◆ Exercise aim
Retype all the entries word for word, but omit the pictures.

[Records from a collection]

= Beginning of Section =

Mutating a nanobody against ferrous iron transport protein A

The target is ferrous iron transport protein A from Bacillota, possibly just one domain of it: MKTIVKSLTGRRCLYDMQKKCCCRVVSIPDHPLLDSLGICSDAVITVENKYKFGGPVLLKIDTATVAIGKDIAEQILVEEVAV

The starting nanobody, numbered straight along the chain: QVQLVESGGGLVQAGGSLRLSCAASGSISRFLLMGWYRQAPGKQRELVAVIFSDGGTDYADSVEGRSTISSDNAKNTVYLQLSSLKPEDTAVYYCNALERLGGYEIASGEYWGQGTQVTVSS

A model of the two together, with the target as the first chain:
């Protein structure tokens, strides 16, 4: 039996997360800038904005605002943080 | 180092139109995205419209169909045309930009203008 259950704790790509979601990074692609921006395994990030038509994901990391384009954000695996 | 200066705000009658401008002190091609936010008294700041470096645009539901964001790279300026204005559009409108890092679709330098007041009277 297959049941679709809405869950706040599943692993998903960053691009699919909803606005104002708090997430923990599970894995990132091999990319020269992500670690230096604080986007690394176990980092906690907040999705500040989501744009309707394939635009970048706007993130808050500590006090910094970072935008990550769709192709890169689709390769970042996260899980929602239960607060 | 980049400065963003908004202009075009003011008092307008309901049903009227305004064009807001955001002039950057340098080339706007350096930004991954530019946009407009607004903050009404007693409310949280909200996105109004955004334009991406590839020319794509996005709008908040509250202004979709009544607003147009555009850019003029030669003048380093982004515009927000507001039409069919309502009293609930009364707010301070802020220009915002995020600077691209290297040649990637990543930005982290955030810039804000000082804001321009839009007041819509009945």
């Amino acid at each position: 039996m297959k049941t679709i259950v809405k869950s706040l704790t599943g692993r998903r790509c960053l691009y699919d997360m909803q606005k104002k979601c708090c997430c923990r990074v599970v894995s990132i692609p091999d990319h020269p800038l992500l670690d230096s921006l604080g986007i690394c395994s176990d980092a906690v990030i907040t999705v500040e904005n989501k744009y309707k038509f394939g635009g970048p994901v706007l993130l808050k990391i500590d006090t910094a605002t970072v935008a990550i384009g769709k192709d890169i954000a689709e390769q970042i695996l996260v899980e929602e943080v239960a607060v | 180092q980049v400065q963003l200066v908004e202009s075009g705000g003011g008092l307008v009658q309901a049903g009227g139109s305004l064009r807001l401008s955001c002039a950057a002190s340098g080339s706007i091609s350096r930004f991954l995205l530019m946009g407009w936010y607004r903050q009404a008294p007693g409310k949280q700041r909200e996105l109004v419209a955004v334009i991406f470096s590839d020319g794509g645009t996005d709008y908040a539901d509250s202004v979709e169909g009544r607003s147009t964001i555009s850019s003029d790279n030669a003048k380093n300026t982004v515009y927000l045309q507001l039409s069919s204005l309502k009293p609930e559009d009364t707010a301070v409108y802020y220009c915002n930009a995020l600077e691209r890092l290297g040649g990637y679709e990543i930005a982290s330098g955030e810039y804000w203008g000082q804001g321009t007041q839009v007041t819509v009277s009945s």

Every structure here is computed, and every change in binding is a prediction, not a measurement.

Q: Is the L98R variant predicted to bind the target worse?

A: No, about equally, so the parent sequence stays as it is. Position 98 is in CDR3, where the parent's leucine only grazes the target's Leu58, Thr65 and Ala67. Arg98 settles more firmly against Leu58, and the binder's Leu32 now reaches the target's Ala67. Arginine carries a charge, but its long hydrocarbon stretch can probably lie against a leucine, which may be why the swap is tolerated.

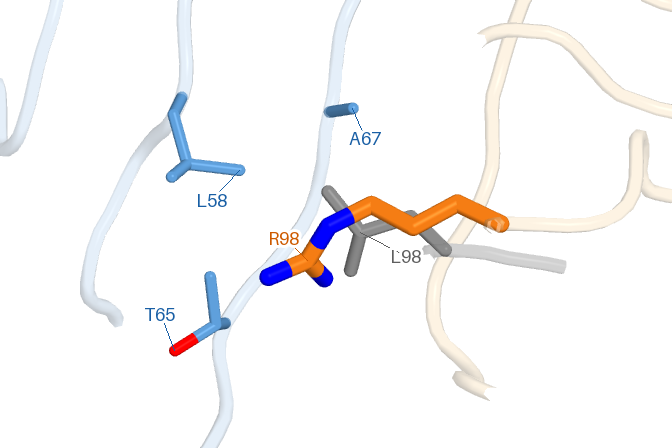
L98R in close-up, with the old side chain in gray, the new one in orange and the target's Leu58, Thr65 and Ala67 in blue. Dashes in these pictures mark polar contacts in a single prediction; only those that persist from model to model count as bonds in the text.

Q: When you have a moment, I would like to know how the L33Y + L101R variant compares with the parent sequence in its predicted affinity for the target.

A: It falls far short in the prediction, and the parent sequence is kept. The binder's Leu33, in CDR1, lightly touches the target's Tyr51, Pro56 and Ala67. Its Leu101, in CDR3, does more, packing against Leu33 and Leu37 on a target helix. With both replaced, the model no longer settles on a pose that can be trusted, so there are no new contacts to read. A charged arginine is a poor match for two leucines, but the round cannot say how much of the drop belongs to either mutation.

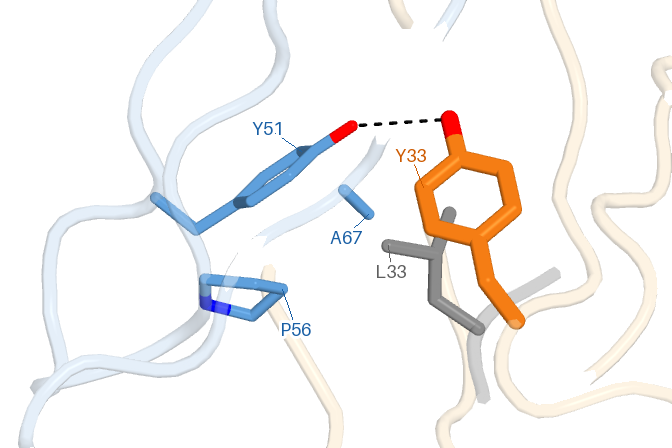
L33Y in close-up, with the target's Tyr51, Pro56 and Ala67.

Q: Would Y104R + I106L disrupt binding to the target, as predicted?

= End of Section =

◆ Answer for the task
Mutating a nanobody against ferrous iron transport protein A

The target is ferrous iron transport protein A from Bacillota, possibly just one domain of it: MKTIVKSLTGRRCLYDMQKKCCCRVVSIPDHPLLDSLGICSDAVITVENKYKFGGPVLLKIDTATVAIGKDIAEQILVEEVAV

The starting nanobody, numbered straight along the chain: QVQLVESGGGLVQAGGSLRLSCAASGSISRFLLMGWYRQAPGKQRELVAVIFSDGGTDYADSVEGRSTISSDNAKNTVYLQLSSLKPEDTAVYYCNALERLGGYEIASGEYWGQGTQVTVSS

A model of the two together, with the target as the first chain:
């Protein structure tokens, strides 16, 4: 039996997360800038904005605002943080 | 180092139109995205419209169909045309930009203008 259950704790790509979601990074692609921006395994990030038509994901990391384009954000695996 | 200066705000009658401008002190091609936010008294700041470096645009539901964001790279300026204005559009409108890092679709330098007041009277 297959049941679709809405869950706040599943692993998903960053691009699919909803606005104002708090997430923990599970894995990132091999990319020269992500670690230096604080986007690394176990980092906690907040999705500040989501744009309707394939635009970048706007993130808050500590006090910094970072935008990550769709192709890169689709390769970042996260899980929602239960607060 | 980049400065963003908004202009075009003011008092307008309901049903009227305004064009807001955001002039950057340098080339706007350096930004991954530019946009407009607004903050009404007693409310949280909200996105109004955004334009991406590839020319794509996005709008908040509250202004979709009544607003147009555009850019003029030669003048380093982004515009927000507001039409069919309502009293609930009364707010301070802020220009915002995020600077691209290297040649990637990543930005982290955030810039804000000082804001321009839009007041819509009945």
């Amino acid at each position: 039996m297959k049941t679709i259950v809405k869950s706040l704790t599943g692993r998903r790509c960053l691009y699919d997360m909803q606005k104002k979601c708090c997430c923990r990074v599970v894995s990132i692609p091999d990319h020269p800038l992500l670690d230096s921006l604080g986007i690394c395994s176990d980092a906690v990030i907040t999705v500040e904005n989501k744009y309707k038509f394939g635009g970048p994901v706007l993130l808050k990391i500590d006090t910094a605002t970072v935008a990550i384009g769709k192709d890169i954000a689709e390769q970042i695996l996260v899980e929602e943080v239960a607060v | 180092q980049v400065q963003l200066v908004e202009s075009g705000g003011g008092l307008v009658q309901a049903g009227g139109s305004l064009r807001l401008s955001c002039a950057a002190s340098g080339s706007i091609s350096r930004f991954l995205l530019m946009g407009w936010y607004r903050q009404a008294p007693g409310k949280q700041r909200e996105l109004v419209a955004v334009i991406f470096s590839d020319g794509g645009t996005d709008y908040a539901d509250s202004v979709e169909g009544r607003s147009t964001i555009s850019s003029d790279n030669a003048k380093n300026t982004v515009y927000l045309q507001l039409s069919s204005l309502k009293p609930e559009d009364t707010a301070v409108y802020y220009c915002n930009a995020l600077e691209r890092l290297g040649g990637y679709e990543i930005a982290s330098g955030e810039y804000w203008g000082q804001g321009t007041q839009v007041t819509v009277s009945s």

Every structure here is computed, and every change in binding is a prediction, not a measurement.

Q: Is the L98R variant predicted to bind the target worse?

A: No, about equally, so the parent sequence stays as it is. Position 98 is in CDR3, where the parent's leucine only grazes the target's Leu58, Thr65 and Ala67. Arg98 settles more firmly against Leu58, and the binder's Leu32 now reaches the target's Ala67. Arginine carries a charge, but its long hydrocarbon stretch can probably lie against a leucine, which may be why the swap is tolerated.

L98R in close-up, with the old side chain in gray, the new one in orange and the target's Leu58, Thr65 and Ala67 in blue. Dashes in these pictures mark polar contacts in a single prediction; only those that persist from model to model count as bonds in the text.

Q: When you have a moment, I would like to know how the L33Y + L101R variant compares with the parent sequence in its predicted affinity for the target.

A: It falls far short in the prediction, and the parent sequence is kept. The binder's Leu33, in CDR1, lightly touches the target's Tyr51, Pro56 and Ala67. Its Leu101, in CDR3, does more, packing against Leu33 and Leu37 on a target helix. With both replaced, the model no longer settles on a pose that can be trusted, so there are no new contacts to read. A charged arginine is a poor match for two leucines, but the round cannot say how much of the drop belongs to either mutation.

L33Y in close-up, with the target's Tyr51, Pro56 and Ala67.

Q: Would Y104R + I106L disrupt binding to the target, as predicted?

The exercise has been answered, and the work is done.